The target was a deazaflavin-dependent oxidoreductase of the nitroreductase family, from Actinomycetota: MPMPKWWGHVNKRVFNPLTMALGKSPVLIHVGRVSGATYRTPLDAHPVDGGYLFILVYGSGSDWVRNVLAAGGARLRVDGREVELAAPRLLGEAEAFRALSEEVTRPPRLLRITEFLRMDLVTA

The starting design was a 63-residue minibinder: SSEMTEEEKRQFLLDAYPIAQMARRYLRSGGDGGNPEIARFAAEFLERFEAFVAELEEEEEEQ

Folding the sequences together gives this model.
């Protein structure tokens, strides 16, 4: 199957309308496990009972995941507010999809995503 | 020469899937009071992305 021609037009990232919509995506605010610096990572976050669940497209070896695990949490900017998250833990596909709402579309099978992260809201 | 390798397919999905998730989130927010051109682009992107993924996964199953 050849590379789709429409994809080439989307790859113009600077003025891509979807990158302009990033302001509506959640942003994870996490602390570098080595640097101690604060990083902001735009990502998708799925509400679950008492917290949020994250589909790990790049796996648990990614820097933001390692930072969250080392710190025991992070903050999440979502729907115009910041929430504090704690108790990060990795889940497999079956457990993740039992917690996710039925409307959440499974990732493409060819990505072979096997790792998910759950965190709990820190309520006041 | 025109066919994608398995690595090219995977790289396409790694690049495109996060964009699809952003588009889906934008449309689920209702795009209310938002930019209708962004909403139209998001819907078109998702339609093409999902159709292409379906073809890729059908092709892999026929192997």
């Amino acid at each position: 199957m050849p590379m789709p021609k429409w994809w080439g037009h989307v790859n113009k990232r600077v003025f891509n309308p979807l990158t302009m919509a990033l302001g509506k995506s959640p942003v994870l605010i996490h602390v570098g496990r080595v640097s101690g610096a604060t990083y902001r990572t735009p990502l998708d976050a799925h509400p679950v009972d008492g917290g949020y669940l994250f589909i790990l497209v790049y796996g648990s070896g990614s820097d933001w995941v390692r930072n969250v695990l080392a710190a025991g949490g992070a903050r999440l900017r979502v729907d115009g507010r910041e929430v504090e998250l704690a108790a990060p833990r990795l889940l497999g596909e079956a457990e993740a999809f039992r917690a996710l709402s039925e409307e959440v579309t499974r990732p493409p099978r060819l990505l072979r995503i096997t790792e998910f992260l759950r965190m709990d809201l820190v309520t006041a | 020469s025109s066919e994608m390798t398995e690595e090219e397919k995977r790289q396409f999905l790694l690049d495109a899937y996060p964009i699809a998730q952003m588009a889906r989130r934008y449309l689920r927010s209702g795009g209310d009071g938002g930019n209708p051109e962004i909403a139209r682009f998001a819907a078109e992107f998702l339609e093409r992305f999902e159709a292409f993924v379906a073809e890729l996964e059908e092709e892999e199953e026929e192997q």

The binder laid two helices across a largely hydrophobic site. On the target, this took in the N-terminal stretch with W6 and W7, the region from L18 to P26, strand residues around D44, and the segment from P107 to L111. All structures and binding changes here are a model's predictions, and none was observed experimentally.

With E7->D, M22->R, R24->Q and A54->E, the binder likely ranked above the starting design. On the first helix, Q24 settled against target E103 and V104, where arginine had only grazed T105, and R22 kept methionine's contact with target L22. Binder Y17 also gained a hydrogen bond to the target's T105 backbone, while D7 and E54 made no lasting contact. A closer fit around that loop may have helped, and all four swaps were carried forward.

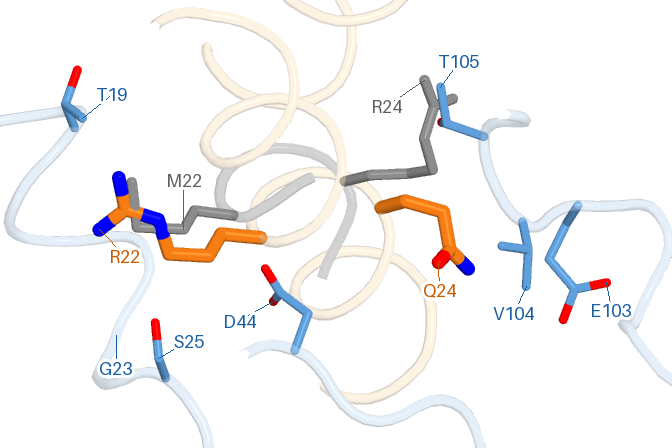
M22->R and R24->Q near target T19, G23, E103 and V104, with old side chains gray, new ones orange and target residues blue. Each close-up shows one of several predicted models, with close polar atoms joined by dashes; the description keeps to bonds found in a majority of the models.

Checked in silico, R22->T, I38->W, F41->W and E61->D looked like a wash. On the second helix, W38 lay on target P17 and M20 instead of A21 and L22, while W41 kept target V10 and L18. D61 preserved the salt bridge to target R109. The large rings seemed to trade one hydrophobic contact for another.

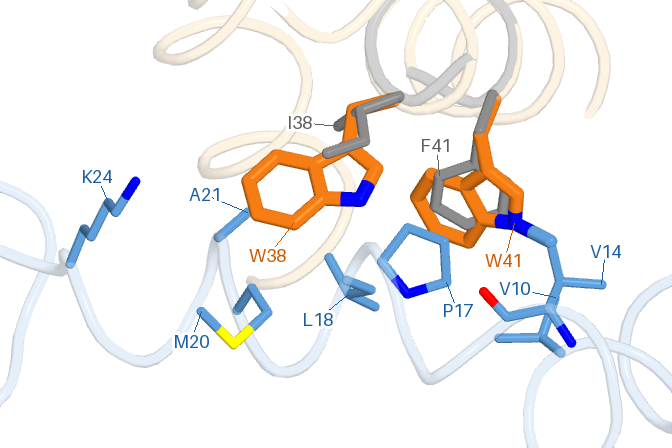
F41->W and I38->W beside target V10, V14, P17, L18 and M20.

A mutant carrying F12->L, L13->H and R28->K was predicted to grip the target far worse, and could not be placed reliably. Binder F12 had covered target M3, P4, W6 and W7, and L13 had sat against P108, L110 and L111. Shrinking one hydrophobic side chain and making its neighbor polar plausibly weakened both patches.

########

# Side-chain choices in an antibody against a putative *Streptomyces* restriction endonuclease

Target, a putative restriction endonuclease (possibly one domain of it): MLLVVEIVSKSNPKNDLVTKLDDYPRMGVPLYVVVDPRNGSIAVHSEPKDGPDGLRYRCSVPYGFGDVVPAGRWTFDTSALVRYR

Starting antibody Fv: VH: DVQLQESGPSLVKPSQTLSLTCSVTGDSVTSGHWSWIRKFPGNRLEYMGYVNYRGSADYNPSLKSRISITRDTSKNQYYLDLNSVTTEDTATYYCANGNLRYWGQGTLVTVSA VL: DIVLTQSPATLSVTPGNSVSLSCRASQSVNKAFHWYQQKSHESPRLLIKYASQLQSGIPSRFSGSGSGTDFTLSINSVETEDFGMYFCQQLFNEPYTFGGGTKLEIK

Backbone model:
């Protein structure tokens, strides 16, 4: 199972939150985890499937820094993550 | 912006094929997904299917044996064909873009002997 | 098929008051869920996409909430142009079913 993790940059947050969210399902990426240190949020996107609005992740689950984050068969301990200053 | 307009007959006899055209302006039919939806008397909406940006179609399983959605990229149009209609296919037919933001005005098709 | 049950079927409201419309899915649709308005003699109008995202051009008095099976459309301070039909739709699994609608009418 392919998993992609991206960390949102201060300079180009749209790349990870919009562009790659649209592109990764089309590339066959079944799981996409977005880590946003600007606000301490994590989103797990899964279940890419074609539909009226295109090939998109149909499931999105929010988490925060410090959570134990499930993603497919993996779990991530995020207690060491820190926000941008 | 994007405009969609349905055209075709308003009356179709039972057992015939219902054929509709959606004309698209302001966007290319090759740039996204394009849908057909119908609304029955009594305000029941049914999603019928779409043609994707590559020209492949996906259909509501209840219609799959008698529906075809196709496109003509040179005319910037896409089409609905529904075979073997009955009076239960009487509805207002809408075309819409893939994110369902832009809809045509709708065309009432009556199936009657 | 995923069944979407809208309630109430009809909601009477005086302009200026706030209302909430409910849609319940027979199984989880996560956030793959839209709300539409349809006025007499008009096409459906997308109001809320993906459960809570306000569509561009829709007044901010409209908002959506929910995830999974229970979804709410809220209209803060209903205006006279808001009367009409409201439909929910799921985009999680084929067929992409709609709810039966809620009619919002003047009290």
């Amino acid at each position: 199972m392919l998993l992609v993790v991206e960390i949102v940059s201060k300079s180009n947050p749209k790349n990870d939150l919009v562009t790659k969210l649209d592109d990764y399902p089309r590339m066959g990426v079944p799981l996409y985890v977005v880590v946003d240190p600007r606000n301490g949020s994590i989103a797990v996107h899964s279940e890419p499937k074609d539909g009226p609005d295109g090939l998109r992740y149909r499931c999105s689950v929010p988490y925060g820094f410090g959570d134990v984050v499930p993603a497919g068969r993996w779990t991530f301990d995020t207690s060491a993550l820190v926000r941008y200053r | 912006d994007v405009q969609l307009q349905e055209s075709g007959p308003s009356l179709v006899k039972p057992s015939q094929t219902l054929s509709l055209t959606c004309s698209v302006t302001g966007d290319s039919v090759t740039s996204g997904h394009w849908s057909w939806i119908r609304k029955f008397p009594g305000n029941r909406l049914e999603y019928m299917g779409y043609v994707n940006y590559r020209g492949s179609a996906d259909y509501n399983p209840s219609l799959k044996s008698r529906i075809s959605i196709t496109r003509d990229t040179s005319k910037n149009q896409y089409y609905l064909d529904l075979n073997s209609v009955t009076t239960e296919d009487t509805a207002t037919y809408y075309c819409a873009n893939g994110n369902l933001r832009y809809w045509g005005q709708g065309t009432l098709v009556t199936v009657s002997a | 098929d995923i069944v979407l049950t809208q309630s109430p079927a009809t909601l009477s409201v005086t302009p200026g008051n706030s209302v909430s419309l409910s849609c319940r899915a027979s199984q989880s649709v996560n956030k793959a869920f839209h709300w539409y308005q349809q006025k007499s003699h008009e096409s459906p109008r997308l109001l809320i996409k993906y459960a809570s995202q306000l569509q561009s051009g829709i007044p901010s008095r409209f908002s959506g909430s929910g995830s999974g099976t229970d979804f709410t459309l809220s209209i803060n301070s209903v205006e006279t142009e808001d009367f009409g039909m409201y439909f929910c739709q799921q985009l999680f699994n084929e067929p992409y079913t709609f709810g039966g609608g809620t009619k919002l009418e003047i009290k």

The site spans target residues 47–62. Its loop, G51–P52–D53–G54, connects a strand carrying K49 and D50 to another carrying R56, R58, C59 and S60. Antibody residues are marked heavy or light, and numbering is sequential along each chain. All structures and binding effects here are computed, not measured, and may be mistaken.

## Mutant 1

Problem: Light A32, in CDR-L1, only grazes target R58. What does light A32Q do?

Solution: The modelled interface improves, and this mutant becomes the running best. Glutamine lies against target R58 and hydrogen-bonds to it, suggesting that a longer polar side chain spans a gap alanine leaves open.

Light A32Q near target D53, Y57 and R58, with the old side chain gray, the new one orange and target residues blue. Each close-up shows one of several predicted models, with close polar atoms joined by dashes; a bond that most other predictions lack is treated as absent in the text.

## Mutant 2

########

> What you should do
The lines above from the one with "Folding the sequences" through the one with "16, 4: 199957309308496990009972995941507010999809995503" are to be duplicated exactly, ends included, with nothing added.

> Result for this task
Folding the sequences together gives this model.
């Protein structure tokens, strides 16, 4: 199957309308496990009972995941507010999809995503 | 020469899937009071992305 021609037009990232919509995506605010610096990572976050669940497209070896695990949490900017998250833990596909709402579309099978992260809201 | 390798397919999905998730989130927010051109682009992107993924996964199953 050849590379789709429409994809080439989307790859113009600077003025891509979807990158302009990033302001509506959640942003994870996490602390570098080595640097101690604060990083902001735009990502998708799925509400679950008492917290949020994250589909790990790049796996648990990614820097933001390692930072969250080392710190025991992070903050999440979502729907115009910041929430504090704690108790990060990795889940497999079956457990993740039992917690996710039925409307959440499974990732493409060819990505072979096997790792998910759950965190709990820190309520006041 | 025109066919994608398995690595090219995977790289396409790694690049495109996060964009699809952003588009889906934008449309689920209702795009209310938002930019209708962004909403139209998001819907078109998702339609093409999902159709292409379906073809890729059908092709892999026929192997």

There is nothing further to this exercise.